Stored items from a collection
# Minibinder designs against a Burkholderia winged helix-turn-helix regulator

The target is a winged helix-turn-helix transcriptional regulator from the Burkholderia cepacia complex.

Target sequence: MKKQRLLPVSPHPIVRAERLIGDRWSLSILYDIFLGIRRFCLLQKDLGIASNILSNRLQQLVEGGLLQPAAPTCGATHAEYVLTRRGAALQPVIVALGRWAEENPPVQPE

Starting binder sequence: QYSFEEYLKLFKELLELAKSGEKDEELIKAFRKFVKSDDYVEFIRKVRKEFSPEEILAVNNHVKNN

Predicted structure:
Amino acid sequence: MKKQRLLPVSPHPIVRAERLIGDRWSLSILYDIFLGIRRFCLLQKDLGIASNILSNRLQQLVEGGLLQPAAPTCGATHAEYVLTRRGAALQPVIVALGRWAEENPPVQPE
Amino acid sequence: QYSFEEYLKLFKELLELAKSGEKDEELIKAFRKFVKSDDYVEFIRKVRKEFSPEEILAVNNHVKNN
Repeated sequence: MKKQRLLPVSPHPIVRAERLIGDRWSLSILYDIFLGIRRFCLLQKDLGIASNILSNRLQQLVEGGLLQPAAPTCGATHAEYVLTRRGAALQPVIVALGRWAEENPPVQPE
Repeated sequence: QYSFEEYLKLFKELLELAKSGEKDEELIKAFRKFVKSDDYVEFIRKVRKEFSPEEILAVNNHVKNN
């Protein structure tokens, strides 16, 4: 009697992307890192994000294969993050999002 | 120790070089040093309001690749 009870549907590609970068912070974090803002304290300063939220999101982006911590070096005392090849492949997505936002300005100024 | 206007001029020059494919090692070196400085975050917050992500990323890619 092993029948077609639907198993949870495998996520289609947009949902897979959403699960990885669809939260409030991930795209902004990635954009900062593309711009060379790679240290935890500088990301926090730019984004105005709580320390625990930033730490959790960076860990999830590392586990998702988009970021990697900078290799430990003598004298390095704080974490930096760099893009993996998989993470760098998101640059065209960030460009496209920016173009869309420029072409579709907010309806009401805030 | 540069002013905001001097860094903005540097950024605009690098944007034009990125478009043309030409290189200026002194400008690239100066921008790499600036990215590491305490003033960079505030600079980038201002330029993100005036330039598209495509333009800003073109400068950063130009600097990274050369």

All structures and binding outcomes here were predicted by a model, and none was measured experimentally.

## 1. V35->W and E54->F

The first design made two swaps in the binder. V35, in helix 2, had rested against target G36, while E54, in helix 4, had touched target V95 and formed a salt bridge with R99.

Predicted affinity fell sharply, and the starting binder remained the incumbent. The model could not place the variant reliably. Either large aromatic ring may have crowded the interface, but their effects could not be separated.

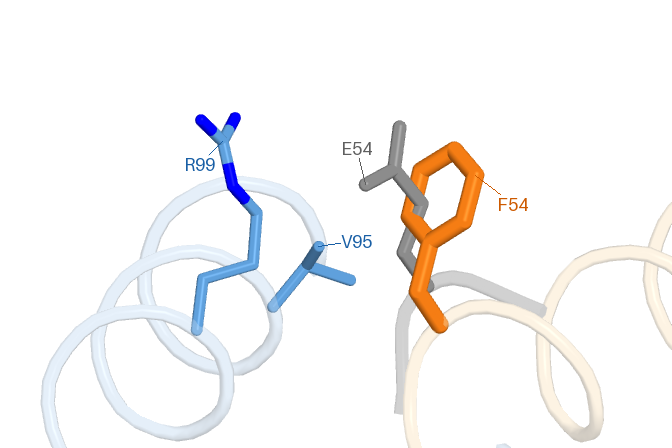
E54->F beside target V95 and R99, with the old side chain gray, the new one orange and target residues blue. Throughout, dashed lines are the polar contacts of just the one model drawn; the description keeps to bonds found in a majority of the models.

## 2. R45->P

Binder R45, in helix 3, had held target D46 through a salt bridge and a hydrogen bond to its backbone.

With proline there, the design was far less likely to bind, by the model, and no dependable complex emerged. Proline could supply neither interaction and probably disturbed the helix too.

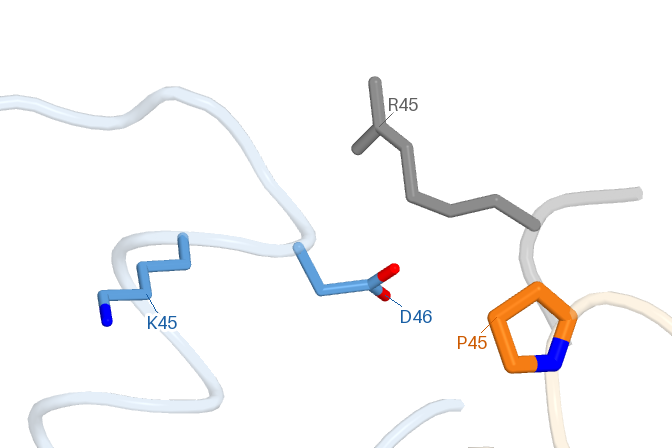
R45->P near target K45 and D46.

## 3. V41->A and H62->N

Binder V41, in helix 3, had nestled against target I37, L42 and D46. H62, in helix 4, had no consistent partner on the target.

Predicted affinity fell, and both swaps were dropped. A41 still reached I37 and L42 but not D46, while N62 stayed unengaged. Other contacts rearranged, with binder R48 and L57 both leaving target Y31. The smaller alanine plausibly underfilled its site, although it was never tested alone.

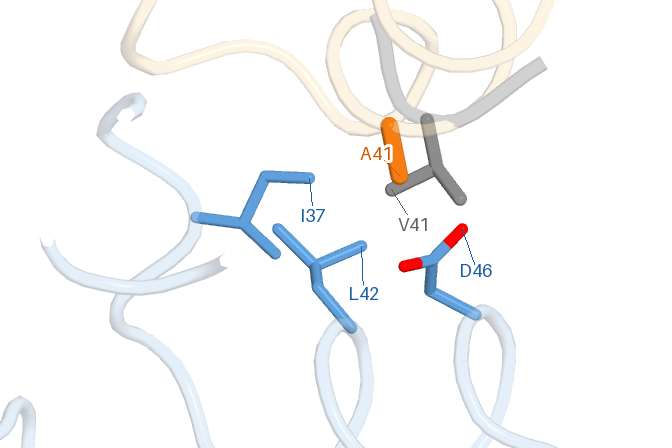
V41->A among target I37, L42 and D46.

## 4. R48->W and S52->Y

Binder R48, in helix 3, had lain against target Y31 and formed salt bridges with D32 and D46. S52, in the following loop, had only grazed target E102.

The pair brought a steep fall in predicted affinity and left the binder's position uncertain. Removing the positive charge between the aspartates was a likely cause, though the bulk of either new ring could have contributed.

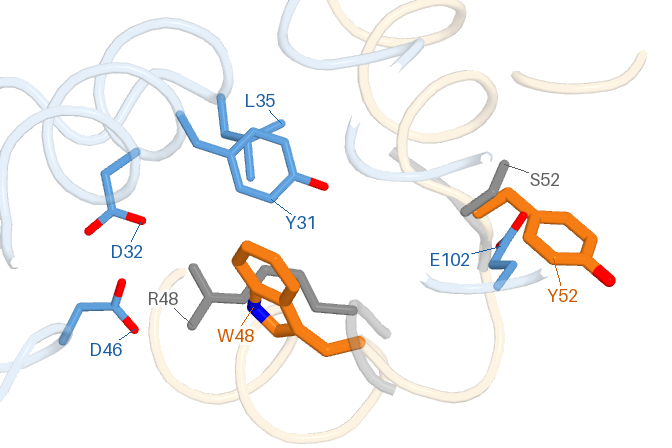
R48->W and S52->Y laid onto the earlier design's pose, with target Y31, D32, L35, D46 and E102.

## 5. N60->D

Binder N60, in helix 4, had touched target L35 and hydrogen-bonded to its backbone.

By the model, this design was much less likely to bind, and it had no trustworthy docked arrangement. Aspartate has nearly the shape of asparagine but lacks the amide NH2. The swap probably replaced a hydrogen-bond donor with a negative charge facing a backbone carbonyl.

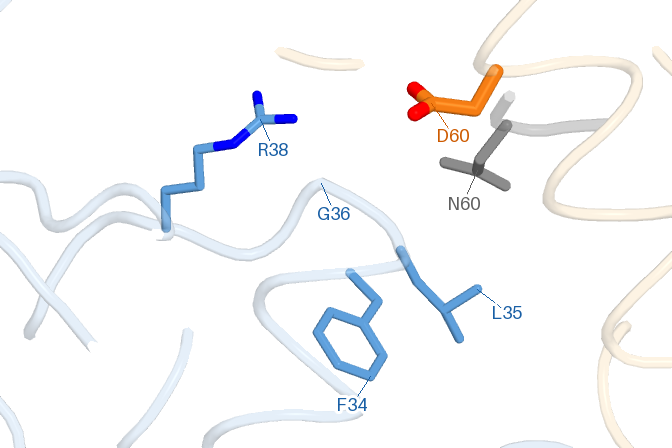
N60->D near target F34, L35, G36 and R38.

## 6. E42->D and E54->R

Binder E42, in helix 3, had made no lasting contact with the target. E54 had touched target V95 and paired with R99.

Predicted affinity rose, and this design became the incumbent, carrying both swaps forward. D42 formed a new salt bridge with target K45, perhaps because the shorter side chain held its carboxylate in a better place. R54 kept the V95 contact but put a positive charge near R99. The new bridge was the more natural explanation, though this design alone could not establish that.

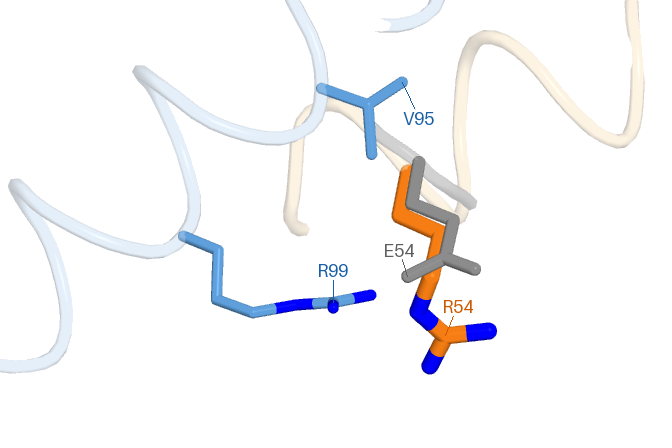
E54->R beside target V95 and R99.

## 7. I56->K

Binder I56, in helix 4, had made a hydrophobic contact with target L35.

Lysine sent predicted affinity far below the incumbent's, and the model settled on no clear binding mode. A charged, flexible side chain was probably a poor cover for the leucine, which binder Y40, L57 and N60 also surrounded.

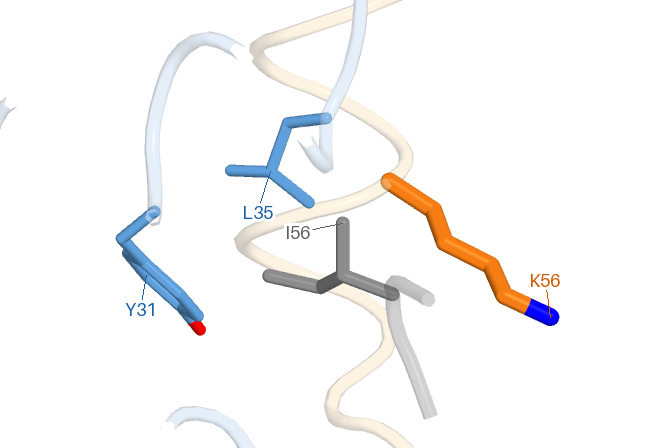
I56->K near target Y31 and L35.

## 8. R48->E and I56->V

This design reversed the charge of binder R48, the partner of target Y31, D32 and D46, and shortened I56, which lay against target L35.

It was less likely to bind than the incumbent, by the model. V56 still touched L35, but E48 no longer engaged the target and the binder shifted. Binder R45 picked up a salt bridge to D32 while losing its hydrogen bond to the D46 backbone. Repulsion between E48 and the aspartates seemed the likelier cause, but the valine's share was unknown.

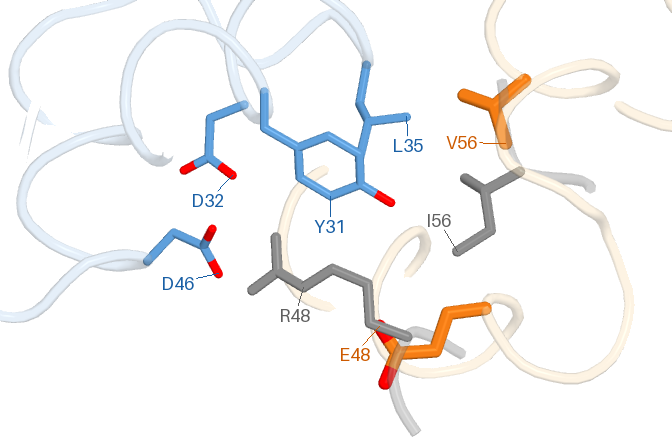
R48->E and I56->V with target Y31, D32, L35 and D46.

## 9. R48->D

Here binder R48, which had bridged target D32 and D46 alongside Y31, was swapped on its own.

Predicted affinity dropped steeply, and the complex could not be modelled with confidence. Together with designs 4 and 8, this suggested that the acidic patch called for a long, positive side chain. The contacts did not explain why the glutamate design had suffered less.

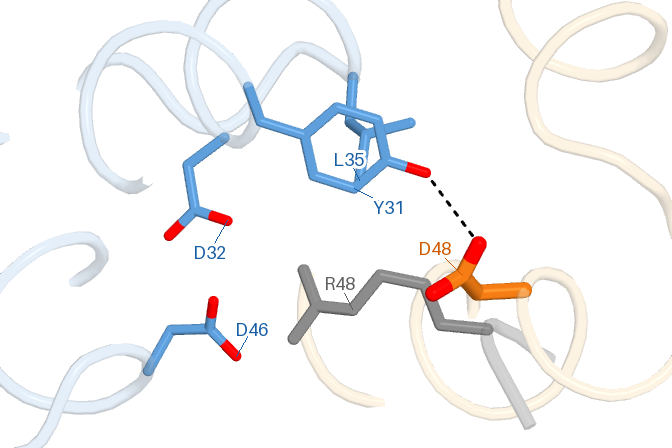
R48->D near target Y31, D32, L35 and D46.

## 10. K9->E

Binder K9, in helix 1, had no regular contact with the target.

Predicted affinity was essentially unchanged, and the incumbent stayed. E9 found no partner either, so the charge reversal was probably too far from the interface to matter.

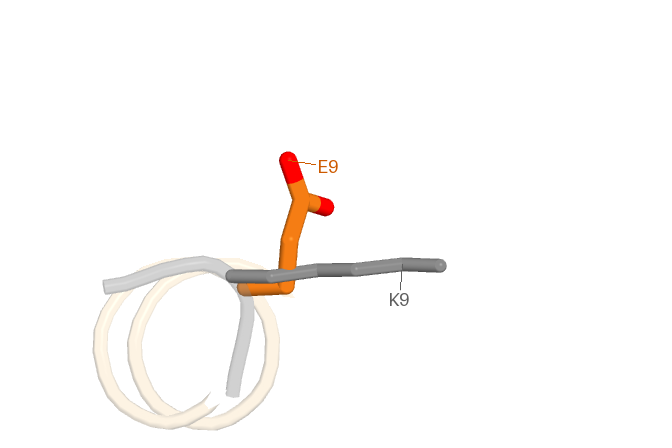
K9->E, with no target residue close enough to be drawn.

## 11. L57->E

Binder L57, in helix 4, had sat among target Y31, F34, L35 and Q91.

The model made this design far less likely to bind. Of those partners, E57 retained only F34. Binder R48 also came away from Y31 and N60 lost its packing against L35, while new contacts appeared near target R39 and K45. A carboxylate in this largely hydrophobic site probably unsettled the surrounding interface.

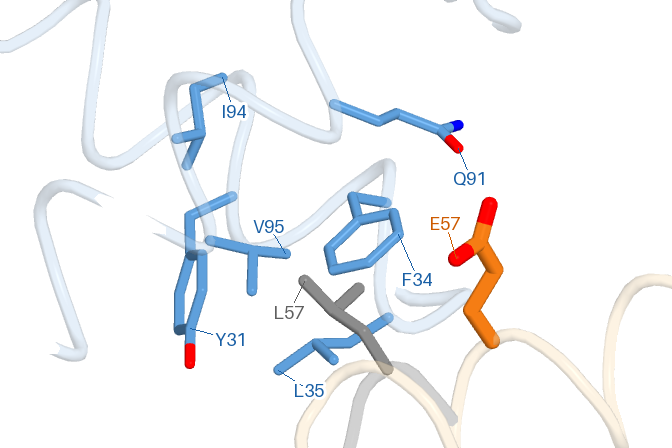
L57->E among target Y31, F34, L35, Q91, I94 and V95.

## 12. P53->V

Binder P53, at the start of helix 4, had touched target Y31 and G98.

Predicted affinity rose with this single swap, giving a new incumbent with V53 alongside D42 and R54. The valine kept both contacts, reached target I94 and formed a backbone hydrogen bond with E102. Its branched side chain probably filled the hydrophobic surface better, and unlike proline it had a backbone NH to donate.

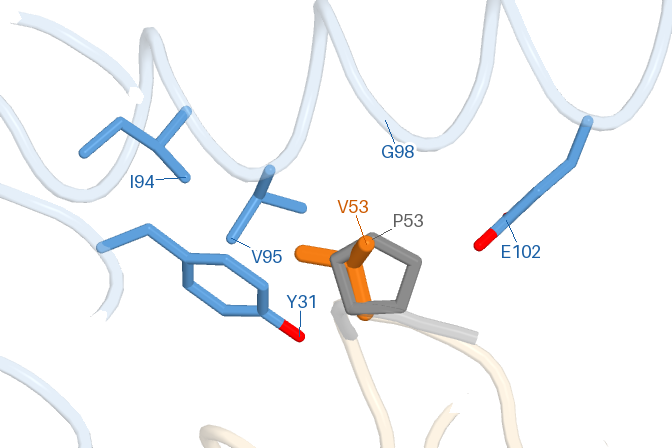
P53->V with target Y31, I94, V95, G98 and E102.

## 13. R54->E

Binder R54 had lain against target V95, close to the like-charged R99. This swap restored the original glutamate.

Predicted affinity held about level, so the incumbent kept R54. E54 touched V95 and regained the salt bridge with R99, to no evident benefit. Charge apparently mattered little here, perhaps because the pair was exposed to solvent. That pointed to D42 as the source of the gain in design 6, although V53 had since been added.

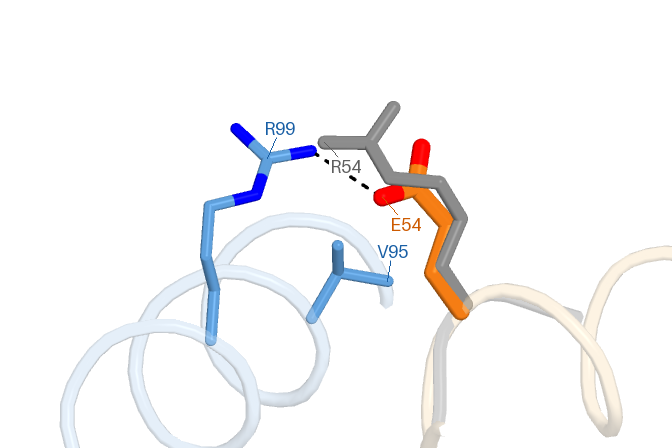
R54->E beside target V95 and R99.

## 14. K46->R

==

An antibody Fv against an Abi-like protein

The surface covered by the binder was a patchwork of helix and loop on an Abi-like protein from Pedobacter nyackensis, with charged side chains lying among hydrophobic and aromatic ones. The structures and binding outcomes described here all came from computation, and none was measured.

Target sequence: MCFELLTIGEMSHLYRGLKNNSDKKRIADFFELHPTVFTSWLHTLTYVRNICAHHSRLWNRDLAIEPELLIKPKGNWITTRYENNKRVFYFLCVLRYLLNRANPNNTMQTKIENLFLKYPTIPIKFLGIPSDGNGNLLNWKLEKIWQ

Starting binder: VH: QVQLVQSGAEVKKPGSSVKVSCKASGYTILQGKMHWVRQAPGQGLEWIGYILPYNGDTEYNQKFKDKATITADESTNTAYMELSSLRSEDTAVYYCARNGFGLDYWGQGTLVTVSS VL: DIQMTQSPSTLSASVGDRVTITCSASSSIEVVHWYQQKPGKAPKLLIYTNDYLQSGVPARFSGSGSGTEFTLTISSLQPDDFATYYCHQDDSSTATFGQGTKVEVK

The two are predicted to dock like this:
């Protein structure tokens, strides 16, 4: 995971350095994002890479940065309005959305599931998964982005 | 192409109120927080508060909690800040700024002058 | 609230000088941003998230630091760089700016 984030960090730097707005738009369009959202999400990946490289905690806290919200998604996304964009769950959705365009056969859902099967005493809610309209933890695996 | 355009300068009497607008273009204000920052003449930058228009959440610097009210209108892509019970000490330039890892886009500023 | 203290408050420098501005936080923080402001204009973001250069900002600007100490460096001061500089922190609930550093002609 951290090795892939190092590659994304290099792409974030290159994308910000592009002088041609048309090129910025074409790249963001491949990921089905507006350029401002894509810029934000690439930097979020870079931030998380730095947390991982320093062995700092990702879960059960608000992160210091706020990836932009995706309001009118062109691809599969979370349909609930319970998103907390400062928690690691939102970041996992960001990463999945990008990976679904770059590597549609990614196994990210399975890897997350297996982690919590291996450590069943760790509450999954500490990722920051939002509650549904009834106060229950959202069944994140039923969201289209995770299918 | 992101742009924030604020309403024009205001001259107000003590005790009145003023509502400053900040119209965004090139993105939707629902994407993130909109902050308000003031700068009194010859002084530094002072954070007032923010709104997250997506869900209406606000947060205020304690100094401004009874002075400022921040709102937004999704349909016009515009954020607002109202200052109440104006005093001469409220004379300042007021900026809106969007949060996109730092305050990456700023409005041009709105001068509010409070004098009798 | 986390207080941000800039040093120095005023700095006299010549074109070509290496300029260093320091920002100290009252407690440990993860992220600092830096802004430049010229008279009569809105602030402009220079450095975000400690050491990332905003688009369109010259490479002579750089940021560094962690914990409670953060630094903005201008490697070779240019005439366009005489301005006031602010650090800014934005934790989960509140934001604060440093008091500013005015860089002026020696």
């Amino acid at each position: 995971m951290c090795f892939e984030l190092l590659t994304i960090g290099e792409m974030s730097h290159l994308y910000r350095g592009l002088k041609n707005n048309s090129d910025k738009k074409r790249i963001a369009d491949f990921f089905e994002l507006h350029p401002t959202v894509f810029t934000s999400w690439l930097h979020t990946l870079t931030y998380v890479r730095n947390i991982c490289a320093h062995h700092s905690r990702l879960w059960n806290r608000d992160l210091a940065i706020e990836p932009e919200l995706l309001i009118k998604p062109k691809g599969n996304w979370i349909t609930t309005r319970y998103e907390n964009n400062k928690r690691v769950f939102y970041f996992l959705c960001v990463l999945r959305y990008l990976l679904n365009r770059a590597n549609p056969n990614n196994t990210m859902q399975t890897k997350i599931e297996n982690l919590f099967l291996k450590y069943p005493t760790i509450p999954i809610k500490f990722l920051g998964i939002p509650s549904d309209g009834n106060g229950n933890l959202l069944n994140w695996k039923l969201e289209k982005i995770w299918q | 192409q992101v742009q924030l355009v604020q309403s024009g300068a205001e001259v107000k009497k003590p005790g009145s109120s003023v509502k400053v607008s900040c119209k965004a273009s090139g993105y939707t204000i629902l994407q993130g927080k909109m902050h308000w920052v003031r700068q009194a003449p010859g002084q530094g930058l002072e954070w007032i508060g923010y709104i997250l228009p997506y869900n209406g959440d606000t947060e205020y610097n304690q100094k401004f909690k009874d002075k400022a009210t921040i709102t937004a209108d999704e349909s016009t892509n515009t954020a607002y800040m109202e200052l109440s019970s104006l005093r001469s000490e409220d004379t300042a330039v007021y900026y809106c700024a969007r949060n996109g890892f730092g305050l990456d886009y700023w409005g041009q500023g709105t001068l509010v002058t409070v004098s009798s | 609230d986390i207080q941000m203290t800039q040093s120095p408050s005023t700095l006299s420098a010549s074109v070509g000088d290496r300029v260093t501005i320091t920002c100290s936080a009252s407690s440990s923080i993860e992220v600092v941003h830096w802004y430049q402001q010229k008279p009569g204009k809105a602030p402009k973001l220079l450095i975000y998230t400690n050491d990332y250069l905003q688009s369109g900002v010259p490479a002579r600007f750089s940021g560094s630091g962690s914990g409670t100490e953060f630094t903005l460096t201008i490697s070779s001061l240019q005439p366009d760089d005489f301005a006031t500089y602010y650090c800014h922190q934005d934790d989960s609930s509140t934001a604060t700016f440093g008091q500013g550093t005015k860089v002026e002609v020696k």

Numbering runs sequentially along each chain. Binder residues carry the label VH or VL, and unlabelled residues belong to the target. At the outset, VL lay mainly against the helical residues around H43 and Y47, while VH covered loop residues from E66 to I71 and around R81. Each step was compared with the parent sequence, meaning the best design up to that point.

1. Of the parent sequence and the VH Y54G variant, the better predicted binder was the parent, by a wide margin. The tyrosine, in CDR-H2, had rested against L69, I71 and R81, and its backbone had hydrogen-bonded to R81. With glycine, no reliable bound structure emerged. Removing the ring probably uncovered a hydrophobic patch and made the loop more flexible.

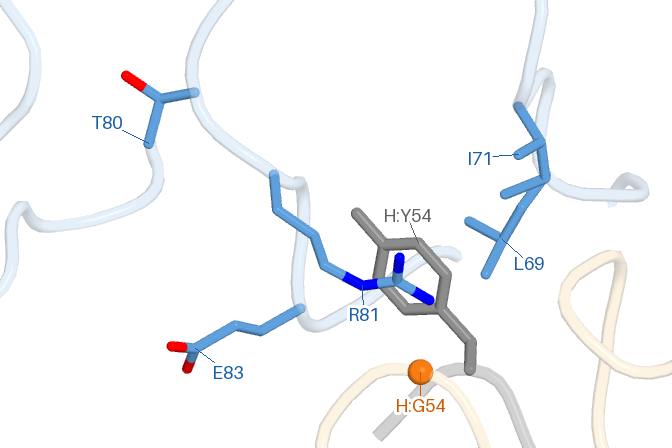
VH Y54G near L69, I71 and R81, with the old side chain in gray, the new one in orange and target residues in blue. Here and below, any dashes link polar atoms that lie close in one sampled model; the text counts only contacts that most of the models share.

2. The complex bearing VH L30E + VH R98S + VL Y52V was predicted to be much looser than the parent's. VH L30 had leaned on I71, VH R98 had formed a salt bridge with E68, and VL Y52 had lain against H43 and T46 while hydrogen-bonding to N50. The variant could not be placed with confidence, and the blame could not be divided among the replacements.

WHAT IS REQUIRED
Only the lines above starting with the line with "Predicted affinity rose with" and going on through the line with "## 14. K46->R" belong in the answer; repeat them exactly, minus any picture.

ANSWER BOX
Predicted affinity rose with this single swap, giving a new incumbent with V53 alongside D42 and R54. The valine kept both contacts, reached target I94 and formed a backbone hydrogen bond with E102. Its branched side chain probably filled the hydrophobic surface better, and unlike proline it had a backbone NH to donate.

P53->V with target Y31, I94, V95, G98 and E102.

## 13. R54->E

Binder R54 had lain against target V95, close to the like-charged R99. This swap restored the original glutamate.

Predicted affinity held about level, so the incumbent kept R54. E54 touched V95 and regained the salt bridge with R99, to no evident benefit. Charge apparently mattered little here, perhaps because the pair was exposed to solvent. That pointed to D42 as the source of the gain in design 6, although V53 had since been added.

R54->E beside target V95 and R99.

## 14. K46->R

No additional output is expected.